SERENITY is a space western, a genre that for some reason doesn't get people anywhere near as excited as it should. When I try to describe this movie (or the show, Firefly) to people, they look at me like I'm talking about something amazing that their small idiot peanut brains can't possibly comprehend. I have to dumb it down and tell them that it's about space smugglers, which again, doesn't have the desired effect. Clearly there is something fundamentally wrong with them if they managed to go more than a decade without ever hearing about Firefly. Eventually, I settle for saying, "The main character is basically Han Solo." If that doesn't work, or if they say, "Who?", I cut them out of my life entirely. I don't have time for people like that. So if you haven't seen SERENITY, go watch it. Right now. It's on Netflix. I'll wait.
I'm not actually going to wait, though, because I wrote this long before you started reading it, and that would just be ridiculous.
Malcolm Reynolds (Nathan Fillion) is the captain of Firefly-class transport ship Serenity, and he really is a Han Solo character. SERENITY is what the STAR WARS prequels could have been, what the sequels should be, and it is the reason why if J.J. Abrams were unavailable, Joss Whedon would be my top choice to direct EPISODES VII-∞. I'm not trying to say that STAR WARS should take place in 2517 after humans have left Earth, or that the Force should be forgotten, or that Jedi and lightsabers and Sith and aliens all need to be removed. I'm saying that SERENITY had the spirit of a STAR WARS movie more than any of the prequels did, and that's why the best thing for the STAR WARS saga was taking it out of George Lucas's hands. Lucas created the world, but was the last person to understand what was special about it.
This review isn't about STAR WARS, though. It's also about how each member of the cast is a hard-fighting, kickass dude. Enough has been said by comparing Captain Reynolds to Han Solo—that speaks for itself (because it's true).
Zoë Washburne (Gina Torres) is Mal's first mate and former corporal during the Unification War, during which she fought with then-Sergeant Malcolm Reynolds. The Unification War is an allegory for the Civil War, except without slavery, and the good guys (known as Browncoats, which was Mal and Zoe's team) lost. All of the planets were taken over by the Alliance, an authoritarian government that united all planets under one rule by force, does not provide equal representation, allows conditions on poorer border worlds to remain primitive and terrible, and also "Alliance" sounds kind of like "Empire". But I promised I would stop writing about STAR WARS.
Zoë is a badass fighter, fearless, and unfailingly loyal. She willingly agrees to put her life on the line for the importance of the crew's mission to ensure freedom for the citizens of the solar system. After the sudden and brutal death of her husband, she manages to continue fighting through the pain, not giving herself time to grieve until the mission is complete, lest she fail and allow the rest of the crew to be killed before accomplishing their goal. Plus she kills like 100 people in about two minutes without breaking a sweat.

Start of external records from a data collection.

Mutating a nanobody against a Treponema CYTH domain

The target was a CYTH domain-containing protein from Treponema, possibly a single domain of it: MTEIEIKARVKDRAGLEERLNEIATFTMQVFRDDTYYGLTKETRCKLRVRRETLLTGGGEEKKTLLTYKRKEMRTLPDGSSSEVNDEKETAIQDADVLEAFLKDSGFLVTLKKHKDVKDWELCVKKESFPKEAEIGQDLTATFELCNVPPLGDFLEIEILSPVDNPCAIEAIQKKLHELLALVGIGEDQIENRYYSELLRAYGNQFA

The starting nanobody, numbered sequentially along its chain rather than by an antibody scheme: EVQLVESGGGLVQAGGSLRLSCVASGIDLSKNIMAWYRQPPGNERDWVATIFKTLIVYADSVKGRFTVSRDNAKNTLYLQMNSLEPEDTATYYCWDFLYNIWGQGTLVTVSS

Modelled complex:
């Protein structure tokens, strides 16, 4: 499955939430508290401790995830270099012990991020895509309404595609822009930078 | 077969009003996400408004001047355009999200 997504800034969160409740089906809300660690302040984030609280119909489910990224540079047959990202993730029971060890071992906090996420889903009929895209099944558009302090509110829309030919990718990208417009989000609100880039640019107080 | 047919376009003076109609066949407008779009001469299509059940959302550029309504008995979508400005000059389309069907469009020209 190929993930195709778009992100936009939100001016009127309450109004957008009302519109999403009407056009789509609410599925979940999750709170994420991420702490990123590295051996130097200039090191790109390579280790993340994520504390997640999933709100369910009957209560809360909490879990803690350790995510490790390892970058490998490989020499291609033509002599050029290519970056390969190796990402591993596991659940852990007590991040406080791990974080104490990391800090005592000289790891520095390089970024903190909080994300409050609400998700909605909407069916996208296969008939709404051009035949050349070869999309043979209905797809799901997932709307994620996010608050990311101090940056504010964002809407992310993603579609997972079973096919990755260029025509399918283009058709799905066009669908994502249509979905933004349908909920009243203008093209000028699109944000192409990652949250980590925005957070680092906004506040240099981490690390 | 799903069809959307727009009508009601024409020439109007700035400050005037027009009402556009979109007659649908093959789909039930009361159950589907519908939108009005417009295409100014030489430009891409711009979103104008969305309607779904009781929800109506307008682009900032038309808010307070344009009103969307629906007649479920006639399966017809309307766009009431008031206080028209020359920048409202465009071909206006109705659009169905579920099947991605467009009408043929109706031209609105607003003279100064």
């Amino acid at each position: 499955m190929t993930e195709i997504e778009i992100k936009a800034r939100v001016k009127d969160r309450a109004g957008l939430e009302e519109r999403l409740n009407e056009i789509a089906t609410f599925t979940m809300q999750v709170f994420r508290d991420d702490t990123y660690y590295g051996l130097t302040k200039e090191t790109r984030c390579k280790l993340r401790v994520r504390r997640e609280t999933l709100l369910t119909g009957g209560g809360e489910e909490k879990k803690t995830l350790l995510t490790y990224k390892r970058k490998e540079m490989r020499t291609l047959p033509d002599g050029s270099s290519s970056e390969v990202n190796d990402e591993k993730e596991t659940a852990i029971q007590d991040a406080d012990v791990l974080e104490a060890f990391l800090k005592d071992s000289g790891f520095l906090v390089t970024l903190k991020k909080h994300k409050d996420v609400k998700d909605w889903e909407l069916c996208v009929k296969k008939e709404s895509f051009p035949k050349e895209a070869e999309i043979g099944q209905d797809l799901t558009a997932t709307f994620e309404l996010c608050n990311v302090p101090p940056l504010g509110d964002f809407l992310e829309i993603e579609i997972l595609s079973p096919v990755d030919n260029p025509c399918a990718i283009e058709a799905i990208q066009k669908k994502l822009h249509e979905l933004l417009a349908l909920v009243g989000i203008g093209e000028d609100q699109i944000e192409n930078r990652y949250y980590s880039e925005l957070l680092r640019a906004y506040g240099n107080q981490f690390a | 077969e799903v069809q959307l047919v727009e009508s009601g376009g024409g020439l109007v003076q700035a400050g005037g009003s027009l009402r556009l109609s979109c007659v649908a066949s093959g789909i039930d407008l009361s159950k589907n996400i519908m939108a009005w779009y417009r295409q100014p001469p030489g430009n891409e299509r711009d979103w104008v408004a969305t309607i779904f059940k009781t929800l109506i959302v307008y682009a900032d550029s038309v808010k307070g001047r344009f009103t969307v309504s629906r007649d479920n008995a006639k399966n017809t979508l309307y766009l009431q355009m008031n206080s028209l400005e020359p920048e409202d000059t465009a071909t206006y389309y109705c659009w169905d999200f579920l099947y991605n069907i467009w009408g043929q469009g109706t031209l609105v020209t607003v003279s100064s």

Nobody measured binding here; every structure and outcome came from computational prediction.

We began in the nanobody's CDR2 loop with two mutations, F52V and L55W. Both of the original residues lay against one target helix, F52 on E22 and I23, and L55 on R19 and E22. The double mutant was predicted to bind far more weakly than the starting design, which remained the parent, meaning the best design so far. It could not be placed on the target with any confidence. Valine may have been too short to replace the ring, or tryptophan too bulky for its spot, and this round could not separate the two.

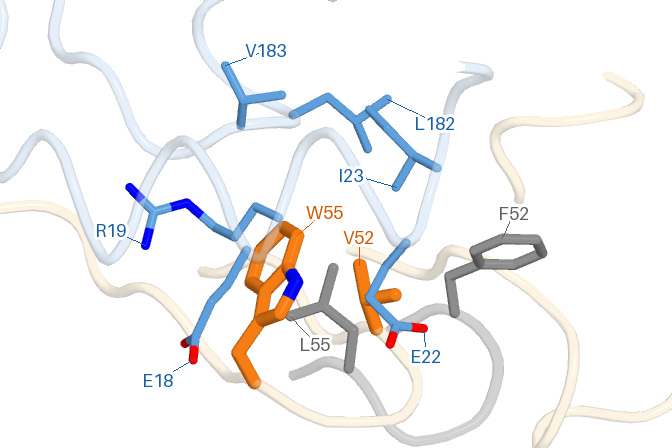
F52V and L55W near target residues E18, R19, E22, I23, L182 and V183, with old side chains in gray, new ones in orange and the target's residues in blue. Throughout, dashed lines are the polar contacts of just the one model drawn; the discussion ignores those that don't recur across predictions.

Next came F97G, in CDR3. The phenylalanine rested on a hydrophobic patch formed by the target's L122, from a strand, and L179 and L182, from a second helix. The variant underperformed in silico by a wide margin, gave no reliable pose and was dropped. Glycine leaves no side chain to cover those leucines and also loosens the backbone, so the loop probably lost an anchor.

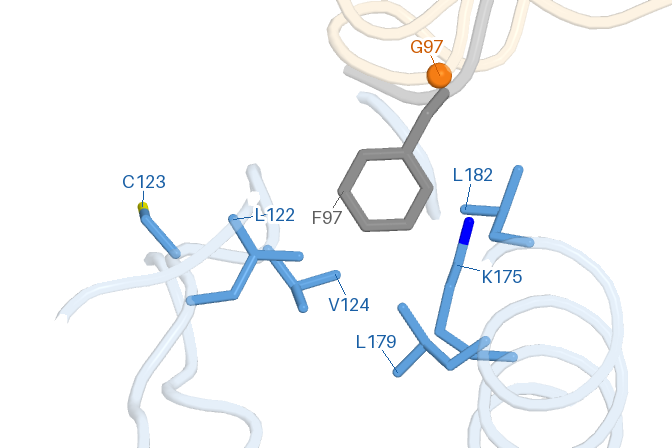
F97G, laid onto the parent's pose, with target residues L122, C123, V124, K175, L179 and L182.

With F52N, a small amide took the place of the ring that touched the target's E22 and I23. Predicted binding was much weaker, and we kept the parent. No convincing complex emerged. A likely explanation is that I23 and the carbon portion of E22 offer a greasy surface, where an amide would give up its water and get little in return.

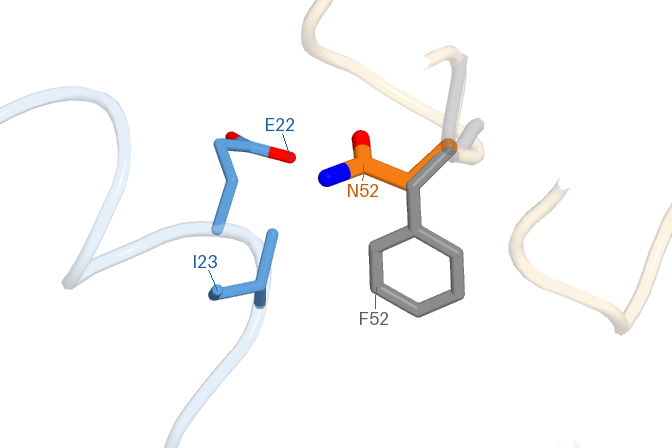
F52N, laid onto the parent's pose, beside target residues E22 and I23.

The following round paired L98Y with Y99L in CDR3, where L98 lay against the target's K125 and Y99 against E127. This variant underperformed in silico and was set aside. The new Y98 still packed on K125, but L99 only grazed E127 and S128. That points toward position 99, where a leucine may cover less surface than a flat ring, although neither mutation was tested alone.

The main antagonist in the film is The Operative (Chiwetel Ejiofor, AKA that guy from LOVE ACTUALLY and 12 YEARS A SLAVE), a heartless and ruthless killer that orders the slaughter of an entire town, including children, just because he thinks that maybe there's a chance that the crew of Serenity will land there. He ends up being right, but still, super dick move. In a universe of space travel, terraformed planets, and ridiculously futuristic weapons, he still prefers to kill people with a sword. Maybe one of the only things that survived the mass migration from Earth centuries before was the Quentin Tarantino filmography.
The film didn't manage to make enough money in theaters to justify any discussion of a sequel, though it was well-received by critics and fans alike. It performed extremely well in home video sales, and in an unfair yet poetic end to the Firefly/SERENITY universe, was the first film released on HD-DVD, a format that failed almost immediately.